What to do
Please write out exactly the lines of the data below from the line holding "## Variant 1: I27V+D36I" through the line holding "As long as I27V+D36I", and leave out the rest.

Task data

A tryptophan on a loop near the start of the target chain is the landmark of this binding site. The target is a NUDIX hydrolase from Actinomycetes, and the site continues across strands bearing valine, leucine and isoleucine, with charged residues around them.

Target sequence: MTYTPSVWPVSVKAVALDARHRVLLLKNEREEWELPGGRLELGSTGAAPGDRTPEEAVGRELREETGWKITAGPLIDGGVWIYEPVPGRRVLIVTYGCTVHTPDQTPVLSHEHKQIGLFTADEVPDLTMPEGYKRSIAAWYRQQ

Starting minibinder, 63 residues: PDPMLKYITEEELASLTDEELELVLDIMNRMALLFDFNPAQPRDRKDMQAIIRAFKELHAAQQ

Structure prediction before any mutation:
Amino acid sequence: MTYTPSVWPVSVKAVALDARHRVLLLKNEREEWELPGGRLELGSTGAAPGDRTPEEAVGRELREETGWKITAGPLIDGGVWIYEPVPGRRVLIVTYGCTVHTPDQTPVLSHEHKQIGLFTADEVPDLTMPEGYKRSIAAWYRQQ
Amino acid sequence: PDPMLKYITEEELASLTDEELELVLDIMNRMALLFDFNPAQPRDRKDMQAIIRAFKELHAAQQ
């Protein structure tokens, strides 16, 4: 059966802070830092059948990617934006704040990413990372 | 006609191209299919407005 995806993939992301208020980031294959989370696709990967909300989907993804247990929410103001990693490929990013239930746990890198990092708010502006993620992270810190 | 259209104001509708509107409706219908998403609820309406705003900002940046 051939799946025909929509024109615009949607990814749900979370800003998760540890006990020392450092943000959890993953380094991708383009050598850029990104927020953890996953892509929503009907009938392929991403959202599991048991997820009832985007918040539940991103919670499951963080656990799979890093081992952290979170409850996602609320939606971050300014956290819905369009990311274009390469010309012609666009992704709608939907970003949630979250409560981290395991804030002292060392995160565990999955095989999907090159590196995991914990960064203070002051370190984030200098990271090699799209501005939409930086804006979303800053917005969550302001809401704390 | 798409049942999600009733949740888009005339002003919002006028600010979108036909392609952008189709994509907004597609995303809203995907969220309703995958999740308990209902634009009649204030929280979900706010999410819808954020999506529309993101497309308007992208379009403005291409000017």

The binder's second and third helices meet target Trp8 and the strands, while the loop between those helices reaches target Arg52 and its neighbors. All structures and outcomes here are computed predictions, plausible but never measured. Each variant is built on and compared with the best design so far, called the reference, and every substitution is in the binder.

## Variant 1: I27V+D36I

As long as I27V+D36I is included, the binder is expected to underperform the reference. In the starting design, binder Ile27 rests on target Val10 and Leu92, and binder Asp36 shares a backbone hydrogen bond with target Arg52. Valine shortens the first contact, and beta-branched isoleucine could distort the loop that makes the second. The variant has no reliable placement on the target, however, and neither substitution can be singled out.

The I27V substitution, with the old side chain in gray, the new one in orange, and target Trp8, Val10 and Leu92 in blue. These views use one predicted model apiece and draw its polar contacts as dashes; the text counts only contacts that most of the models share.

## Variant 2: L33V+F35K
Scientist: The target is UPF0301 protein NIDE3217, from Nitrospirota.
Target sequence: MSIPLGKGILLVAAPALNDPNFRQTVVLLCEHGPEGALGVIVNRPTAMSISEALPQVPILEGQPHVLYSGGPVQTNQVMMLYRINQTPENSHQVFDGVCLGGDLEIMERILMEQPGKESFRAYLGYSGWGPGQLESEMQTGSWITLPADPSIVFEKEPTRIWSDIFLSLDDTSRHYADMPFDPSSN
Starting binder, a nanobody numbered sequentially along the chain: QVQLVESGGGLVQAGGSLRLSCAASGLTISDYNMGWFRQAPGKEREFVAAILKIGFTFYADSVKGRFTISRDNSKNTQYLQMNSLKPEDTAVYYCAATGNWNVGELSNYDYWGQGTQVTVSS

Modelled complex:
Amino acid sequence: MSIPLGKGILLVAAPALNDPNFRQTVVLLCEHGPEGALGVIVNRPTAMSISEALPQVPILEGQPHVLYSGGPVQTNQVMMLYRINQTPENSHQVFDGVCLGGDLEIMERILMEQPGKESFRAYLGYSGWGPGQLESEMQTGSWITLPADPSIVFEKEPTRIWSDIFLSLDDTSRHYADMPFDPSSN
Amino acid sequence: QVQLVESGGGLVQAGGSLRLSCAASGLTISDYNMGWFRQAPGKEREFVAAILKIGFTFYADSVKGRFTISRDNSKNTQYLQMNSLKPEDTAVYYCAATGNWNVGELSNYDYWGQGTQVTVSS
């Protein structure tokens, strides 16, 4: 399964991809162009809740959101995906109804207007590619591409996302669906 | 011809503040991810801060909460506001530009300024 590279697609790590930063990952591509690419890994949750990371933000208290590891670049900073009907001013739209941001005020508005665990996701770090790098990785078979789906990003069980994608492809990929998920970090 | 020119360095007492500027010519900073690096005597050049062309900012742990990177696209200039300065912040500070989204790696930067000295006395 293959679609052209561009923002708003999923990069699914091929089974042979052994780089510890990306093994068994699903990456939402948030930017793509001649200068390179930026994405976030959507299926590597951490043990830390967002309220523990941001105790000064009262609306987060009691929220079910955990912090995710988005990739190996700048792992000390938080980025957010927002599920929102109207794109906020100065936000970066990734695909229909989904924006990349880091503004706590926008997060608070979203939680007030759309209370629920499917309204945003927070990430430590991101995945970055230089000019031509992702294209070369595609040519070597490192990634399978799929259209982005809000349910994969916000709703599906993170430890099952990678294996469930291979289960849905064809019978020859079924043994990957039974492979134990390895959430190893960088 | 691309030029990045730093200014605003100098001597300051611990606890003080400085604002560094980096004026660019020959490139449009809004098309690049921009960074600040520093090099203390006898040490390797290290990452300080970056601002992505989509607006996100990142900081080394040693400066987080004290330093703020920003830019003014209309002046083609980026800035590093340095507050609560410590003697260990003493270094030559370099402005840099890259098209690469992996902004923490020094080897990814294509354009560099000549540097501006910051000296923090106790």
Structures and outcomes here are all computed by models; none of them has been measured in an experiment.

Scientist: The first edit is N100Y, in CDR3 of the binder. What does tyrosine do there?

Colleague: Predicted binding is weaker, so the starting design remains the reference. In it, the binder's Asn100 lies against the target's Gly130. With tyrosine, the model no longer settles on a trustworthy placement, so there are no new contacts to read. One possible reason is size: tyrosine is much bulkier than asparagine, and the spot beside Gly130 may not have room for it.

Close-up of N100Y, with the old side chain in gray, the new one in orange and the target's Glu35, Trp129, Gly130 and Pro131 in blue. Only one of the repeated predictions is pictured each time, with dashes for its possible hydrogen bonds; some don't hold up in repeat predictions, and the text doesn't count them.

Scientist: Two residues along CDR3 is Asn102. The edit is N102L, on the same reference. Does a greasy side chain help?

Written answer
## Variant 1: I27V+D36I

As long as I27V+D36I is included, the binder is expected to underperform the reference. In the starting design, binder Ile27 rests on target Val10 and Leu92, and binder Asp36 shares a backbone hydrogen bond with target Arg52. Valine shortens the first contact, and beta-branched isoleucine could distort the loop that makes the second. The variant has no reliable placement on the target, however, and neither substitution can be singled out.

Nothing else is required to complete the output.